Advice

Home for the Holidays?

5 tips to get you through it

Home for the Holidays?
written by Tarini Fernando
December 7, 2018 2:10 pm

Heading back home for winter break can mean a lot of great things: relaxing nights watching cheesy Christmas movies, or fun days making gingerbread houses with your relatives. But that’s not all. 

Being back at home for three whole weeks also means getting some tough questions from your parents and relatives. Things can get awkward. You’ll probably hear the regular barrage of questions: How are your grades? Are you sure about your major? Are you planning to do a masters? A PhD? And when you’re an arts major like me, there will definitely be questions about what “real job” you can get with a Bachelor of Arts.  

That’s on top of all the questions you’ll get about your love life. Any cute boys at school? Have you started dating yet? Who’s that you were just texting? 

There’s never an easy answer to these questions. It can take years for students to decide what they want to major in, and what they wish to do with their lives after graduating.  

And how can you tell grandma that the boy you’re texting is someone you met on Tinder? 

Tip 1: Not so obvious avoidance 

“You can’t really avoid it,” says Gabrielle Geneau a student from New Brunswick. “If somebody asks you [annoying questions] … just say really short answers so they can stop pestering you about it.” 

Another student, Wesley Giffen, says he recommends spending time in places other than home to avoid those awkward school-related conversations. He does this by catching up with high school friends who are also in university.  

“It’s different when somebody who’s in university now asks you that kind of stuff,” Giffen says, “because then they can relate.” 

Tip 2: Show don’t tell 

Another concern many parents or guardians have is about your work ethic. They might ask you if you’re actually getting anything done at school. That’s a real concern for Avery Cole, a student who is from Nova Scotia but whose family lives far away from Halifax. 

“They don’t think that I’m ever in class,” says Cole. 

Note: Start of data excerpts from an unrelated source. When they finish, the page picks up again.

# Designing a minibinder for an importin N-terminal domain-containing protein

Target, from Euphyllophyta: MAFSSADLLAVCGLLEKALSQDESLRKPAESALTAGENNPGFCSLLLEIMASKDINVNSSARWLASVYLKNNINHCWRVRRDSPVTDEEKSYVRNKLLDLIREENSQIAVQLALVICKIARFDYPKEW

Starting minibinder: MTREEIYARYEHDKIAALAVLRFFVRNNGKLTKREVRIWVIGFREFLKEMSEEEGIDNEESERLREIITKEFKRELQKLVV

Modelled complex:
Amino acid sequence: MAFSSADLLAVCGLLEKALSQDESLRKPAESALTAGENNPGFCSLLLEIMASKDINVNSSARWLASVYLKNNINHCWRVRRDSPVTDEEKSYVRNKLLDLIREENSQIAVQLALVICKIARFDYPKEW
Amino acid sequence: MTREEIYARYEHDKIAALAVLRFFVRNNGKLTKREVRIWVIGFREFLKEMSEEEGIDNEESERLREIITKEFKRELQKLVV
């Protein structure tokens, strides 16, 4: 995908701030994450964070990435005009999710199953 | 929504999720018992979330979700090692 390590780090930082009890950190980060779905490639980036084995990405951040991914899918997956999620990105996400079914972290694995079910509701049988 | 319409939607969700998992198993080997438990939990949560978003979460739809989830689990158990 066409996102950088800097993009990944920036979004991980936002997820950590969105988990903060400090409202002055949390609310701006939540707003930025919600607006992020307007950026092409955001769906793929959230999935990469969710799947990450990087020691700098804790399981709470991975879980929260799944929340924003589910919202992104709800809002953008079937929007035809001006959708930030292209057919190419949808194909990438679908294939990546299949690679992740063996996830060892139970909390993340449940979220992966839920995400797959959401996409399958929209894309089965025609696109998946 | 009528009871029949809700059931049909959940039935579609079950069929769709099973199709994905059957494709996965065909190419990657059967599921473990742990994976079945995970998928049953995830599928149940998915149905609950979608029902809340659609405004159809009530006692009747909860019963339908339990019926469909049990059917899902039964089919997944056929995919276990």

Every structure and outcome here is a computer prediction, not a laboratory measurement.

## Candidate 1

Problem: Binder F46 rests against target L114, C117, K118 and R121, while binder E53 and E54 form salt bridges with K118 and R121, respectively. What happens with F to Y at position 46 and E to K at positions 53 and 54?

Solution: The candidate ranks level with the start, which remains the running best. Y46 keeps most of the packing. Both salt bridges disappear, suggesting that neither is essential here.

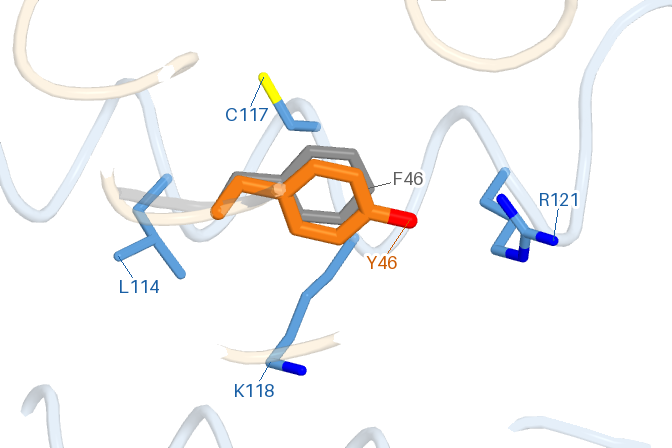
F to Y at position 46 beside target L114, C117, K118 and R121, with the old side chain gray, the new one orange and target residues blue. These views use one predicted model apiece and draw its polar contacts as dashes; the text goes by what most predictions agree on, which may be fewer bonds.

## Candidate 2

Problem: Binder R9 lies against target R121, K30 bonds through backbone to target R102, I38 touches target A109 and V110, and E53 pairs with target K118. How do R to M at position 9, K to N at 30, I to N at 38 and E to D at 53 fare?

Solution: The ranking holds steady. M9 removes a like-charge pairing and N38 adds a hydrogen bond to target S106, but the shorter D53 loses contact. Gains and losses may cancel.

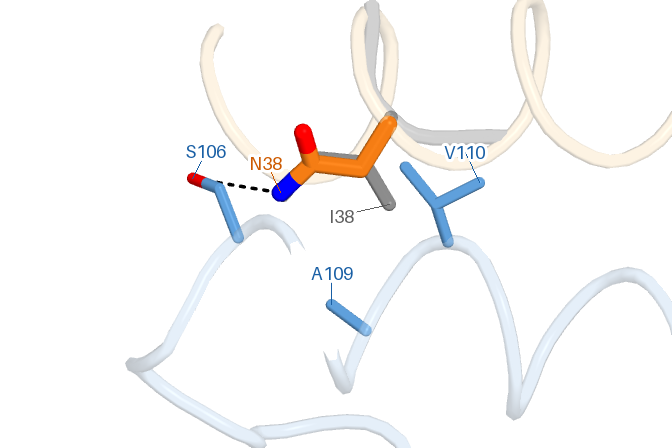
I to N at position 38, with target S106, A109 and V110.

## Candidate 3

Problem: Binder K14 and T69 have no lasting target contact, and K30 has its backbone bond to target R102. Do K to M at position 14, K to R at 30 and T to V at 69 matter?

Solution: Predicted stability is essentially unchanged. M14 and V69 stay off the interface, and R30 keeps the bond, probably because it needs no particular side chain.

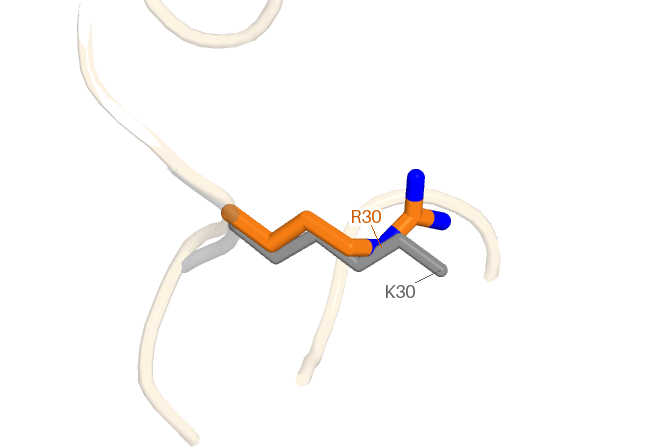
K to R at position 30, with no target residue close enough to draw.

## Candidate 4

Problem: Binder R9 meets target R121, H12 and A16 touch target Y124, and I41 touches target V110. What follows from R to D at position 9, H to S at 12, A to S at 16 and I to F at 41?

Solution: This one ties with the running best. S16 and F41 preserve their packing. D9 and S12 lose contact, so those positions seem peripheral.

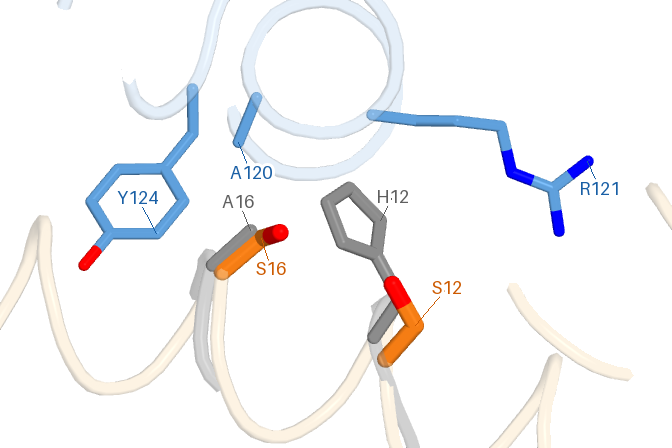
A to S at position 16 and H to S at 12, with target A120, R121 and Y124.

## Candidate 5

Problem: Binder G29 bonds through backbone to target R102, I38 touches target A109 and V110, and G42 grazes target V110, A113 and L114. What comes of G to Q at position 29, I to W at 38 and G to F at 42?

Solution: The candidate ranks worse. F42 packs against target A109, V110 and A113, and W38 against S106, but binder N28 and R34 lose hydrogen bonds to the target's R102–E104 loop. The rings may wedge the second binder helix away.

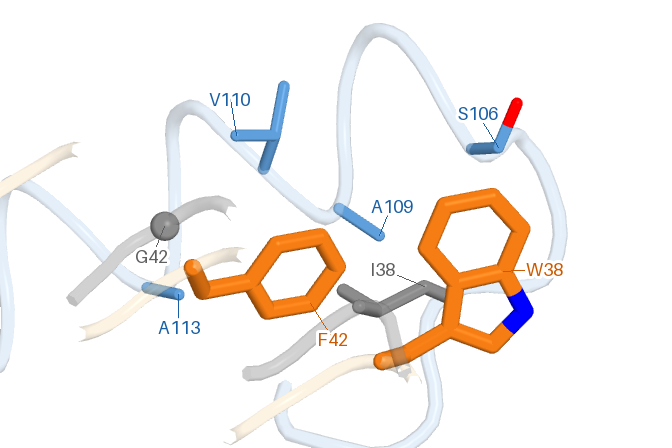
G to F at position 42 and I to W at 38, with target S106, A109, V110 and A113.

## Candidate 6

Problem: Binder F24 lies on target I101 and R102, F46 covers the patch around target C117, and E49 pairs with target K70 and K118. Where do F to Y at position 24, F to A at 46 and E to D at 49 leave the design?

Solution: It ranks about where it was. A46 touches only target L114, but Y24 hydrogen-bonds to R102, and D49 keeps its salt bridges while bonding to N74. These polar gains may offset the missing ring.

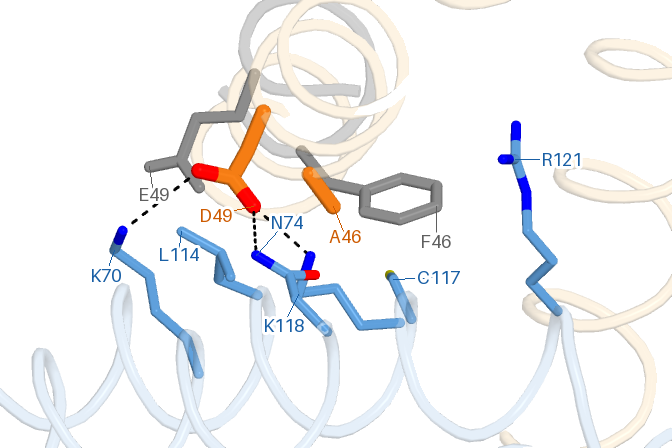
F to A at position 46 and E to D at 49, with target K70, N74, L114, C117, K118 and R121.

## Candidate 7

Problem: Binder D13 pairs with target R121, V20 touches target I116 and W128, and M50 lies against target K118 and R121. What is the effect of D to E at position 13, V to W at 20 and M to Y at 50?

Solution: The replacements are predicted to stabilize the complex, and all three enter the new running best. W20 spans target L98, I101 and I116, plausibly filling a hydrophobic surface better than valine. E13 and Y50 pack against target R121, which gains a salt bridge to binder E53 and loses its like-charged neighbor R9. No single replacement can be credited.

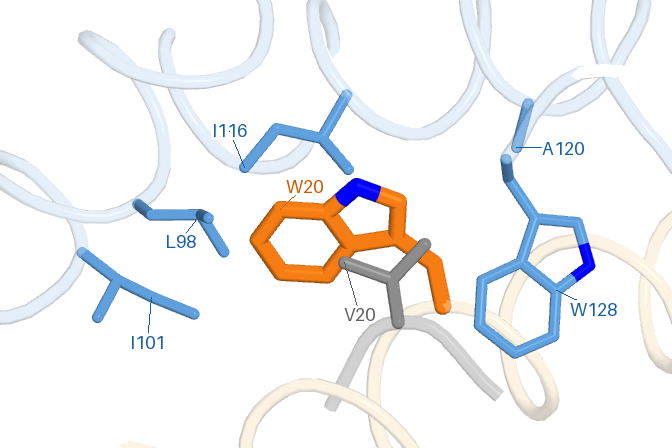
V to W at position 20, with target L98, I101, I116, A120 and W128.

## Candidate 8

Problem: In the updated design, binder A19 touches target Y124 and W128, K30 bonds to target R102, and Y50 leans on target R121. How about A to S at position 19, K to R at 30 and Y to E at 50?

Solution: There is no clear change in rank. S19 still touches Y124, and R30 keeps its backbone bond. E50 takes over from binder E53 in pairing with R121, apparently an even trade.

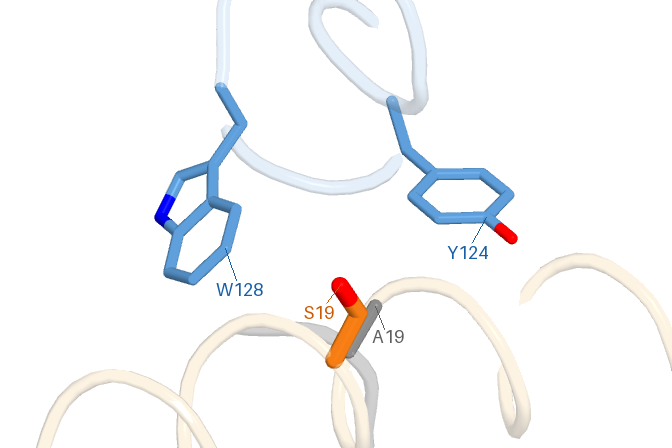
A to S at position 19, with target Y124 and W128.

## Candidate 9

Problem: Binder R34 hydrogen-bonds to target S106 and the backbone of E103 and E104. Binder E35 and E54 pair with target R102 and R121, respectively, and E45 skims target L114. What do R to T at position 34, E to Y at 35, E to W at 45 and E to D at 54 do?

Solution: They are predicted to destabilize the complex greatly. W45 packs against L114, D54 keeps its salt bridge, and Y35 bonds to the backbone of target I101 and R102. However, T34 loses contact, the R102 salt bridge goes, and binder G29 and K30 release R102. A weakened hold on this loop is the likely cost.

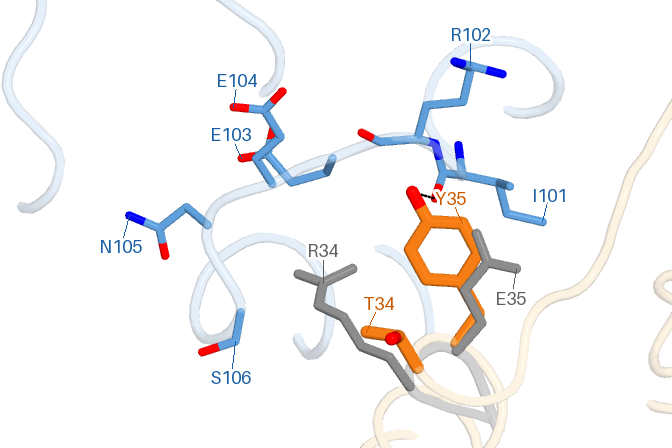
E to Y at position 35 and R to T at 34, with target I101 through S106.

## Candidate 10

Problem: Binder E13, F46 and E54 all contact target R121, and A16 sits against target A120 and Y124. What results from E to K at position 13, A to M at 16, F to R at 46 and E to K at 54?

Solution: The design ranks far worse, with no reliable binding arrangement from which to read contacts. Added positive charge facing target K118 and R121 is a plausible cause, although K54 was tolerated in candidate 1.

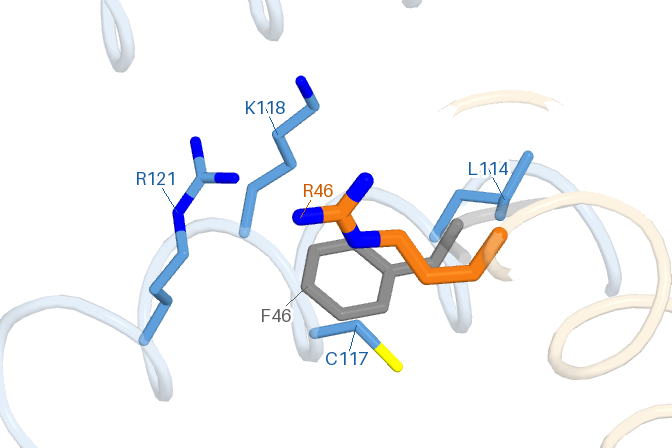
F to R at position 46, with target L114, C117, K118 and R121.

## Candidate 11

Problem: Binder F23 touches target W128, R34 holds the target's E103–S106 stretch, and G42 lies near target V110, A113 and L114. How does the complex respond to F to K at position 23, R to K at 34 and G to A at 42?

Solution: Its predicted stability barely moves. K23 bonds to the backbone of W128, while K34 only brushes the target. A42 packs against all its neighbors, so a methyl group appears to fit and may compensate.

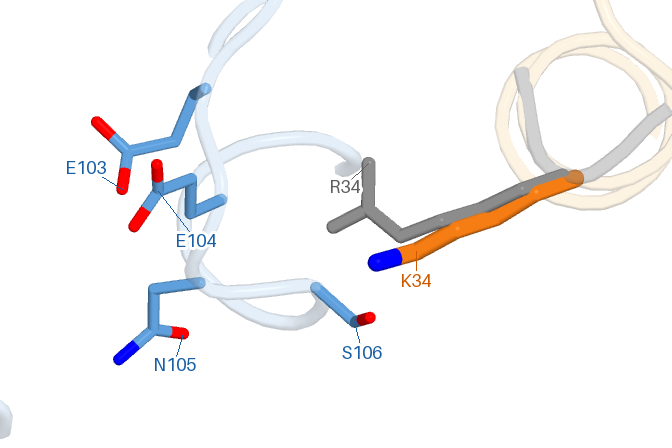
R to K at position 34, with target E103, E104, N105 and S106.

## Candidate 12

So, whenever he is home, Cole uses this trick to let his parents know that he is actually getting work done: “I try to do my work in front of them. Instead of doing it in my room, I’ll do it on the kitchen table, just so they won’t bother me about it.” 

Tip 3: Obvious avoidance 

When dealing with love life questions, there are a few tricks that may work under the right conditions. If you’re getting questioned about dating during dinner, try constantly stuffing food into your mouth so you don’t have time to speak.  

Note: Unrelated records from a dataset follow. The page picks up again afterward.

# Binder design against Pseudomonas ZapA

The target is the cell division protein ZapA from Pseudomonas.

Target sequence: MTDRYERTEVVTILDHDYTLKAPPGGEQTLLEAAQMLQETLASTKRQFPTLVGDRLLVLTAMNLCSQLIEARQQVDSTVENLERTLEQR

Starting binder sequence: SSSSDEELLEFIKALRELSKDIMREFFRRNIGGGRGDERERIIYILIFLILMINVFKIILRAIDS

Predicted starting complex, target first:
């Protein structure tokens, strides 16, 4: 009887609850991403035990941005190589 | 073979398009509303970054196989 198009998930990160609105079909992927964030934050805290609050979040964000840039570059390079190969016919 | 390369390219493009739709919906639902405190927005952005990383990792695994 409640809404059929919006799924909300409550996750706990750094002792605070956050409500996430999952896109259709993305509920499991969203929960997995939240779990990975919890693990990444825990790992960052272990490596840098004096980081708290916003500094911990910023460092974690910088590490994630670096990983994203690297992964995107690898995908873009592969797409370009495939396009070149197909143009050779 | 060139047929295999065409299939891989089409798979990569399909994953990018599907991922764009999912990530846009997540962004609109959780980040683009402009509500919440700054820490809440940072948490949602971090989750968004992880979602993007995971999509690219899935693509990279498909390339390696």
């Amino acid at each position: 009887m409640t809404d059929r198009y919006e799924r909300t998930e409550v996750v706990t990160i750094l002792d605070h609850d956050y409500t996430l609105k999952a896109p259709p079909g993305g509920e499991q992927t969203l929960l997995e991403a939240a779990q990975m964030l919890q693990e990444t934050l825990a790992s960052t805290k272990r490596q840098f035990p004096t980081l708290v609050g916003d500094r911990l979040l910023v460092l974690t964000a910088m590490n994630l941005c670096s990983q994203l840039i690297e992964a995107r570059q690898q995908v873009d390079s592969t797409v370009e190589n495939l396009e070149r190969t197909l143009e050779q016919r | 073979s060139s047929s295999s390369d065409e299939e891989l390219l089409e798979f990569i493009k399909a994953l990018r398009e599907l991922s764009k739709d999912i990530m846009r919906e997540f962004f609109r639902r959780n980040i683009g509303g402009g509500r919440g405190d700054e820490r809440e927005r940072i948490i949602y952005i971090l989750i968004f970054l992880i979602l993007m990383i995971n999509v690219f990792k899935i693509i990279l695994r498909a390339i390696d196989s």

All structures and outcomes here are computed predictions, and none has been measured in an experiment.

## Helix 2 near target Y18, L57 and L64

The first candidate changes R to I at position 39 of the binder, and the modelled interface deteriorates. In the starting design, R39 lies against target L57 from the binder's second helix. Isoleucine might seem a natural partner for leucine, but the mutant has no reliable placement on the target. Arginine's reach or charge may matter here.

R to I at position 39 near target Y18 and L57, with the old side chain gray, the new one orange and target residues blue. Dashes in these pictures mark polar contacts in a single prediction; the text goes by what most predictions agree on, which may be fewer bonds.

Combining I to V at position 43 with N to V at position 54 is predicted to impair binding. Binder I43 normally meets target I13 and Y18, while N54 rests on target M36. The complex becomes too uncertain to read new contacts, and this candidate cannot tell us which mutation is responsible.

For a more long-term solution, change the topic of conversation to something stupid one of your siblings did (if you’re feeling particularly evil).  

In a worst-case scenario, just talk about politics.  

Tip 4: Just be honest 

As much as you can try to avoid your family’s questions, at a certain point, you just have to face them. And I recommend just telling them the truth. 

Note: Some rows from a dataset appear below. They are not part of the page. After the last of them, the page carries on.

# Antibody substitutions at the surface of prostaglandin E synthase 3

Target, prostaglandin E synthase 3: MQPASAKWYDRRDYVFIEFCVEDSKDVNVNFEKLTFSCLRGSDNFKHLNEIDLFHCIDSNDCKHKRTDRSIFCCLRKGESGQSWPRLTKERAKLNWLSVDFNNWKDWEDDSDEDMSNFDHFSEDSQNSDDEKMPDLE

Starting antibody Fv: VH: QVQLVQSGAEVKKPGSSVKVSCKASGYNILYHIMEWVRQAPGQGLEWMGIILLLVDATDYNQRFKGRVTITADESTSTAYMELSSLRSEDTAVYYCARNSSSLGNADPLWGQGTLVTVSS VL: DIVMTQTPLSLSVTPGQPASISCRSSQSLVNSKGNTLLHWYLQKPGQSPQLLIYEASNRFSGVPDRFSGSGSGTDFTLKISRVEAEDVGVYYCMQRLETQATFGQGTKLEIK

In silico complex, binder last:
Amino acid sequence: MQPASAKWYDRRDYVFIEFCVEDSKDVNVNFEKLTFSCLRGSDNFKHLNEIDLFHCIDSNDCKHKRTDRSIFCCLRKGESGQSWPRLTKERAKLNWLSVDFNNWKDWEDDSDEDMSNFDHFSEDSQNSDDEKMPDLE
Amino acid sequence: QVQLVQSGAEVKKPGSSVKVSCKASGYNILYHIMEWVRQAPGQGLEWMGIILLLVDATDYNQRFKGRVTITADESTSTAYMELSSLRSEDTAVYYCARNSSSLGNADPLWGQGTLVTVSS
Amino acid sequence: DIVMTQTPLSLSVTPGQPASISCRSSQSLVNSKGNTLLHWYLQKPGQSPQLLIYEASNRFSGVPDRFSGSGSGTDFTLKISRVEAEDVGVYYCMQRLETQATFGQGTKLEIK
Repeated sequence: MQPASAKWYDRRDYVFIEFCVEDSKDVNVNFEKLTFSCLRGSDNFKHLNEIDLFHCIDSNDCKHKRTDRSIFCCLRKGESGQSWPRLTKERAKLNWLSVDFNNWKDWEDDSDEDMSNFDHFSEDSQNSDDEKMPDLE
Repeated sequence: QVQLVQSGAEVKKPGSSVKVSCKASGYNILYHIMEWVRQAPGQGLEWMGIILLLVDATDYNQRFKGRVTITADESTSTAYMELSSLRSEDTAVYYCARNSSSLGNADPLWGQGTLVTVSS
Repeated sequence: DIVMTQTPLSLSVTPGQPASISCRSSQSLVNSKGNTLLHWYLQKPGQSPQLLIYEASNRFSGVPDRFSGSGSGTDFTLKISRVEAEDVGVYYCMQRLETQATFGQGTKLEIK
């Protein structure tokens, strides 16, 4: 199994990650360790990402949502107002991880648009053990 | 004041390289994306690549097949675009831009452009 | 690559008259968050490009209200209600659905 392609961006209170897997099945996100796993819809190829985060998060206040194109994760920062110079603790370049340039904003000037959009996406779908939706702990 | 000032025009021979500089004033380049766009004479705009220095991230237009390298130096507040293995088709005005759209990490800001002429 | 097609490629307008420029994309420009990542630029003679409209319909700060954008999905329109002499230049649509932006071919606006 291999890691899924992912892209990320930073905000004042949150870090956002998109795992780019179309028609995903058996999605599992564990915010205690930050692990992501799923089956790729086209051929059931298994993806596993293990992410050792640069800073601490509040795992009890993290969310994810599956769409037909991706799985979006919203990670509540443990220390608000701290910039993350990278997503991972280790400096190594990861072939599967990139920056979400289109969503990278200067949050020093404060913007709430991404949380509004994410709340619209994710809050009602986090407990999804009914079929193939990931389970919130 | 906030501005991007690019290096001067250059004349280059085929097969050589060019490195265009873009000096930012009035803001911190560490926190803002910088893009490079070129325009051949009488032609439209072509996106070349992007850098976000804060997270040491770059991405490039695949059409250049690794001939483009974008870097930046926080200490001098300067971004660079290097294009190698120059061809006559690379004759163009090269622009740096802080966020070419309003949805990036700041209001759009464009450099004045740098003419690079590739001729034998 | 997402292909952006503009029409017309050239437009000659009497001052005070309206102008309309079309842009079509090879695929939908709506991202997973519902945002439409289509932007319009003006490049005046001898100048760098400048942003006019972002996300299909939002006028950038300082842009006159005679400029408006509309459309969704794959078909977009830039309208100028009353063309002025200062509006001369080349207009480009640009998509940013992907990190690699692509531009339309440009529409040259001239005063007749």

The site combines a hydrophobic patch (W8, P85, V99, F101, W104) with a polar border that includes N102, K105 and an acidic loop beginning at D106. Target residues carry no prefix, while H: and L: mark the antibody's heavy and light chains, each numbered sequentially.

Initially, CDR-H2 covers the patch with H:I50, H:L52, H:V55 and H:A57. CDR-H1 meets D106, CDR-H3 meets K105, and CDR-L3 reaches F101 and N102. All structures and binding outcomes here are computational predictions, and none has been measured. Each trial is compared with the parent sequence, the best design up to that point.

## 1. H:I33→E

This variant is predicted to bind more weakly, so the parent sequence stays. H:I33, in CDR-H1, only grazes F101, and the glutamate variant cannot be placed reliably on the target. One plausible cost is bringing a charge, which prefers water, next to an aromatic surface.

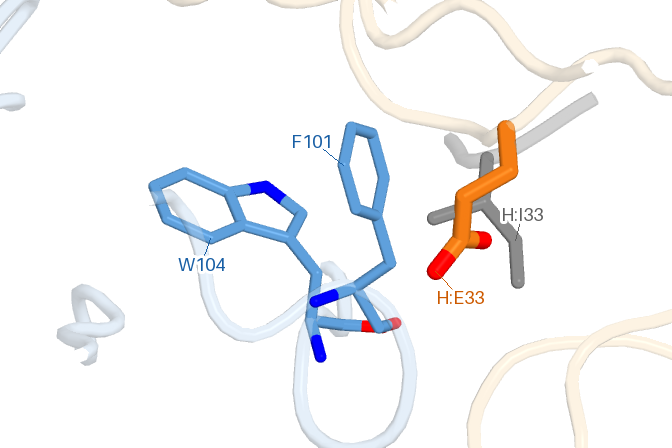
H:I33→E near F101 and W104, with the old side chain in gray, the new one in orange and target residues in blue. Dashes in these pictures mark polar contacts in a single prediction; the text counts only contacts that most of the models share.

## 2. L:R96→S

Tell them if you’re marks aren’t the best. Tell them if you’re thinking about switching majors. Tell them if you just started dating this guy you’ve only met twice in person.  

Yes, it may cause a shitstorm of anger and more inquiry, especially if you’re talking to the people paying for your education (‘Do you know how much it costs for us to send you away? What happened to wanting a chemistry degree?’).  

But the people around you should want you to get the best out of your university experience. They should be there to support you and your decisions, and the only way they can do that is if you’re honest with them. 

Tip 5: Relax 

However you decide to spend your break, know that the most important thing is that you relax.  

Unless you’re writing a thesis, winter break is the only time in a full school year where you don’t have any work to do for classes. One semester has just finished, and another is on the way. If you want to get a head start on readings, go for it, but in my experience, that never works out. 

I take winter break as a time to do all the things I never have time for during the semester. I read books that have been sitting on my desk for months, waiting to be read simply for pleasure. I watch everything that’s been sitting on my watch list for weeks and I enjoy it. I pick up my pencil and paintbrush again and make art for hours. 

Take this time to not think about school if you can, because another semester of stress will be here before you know it.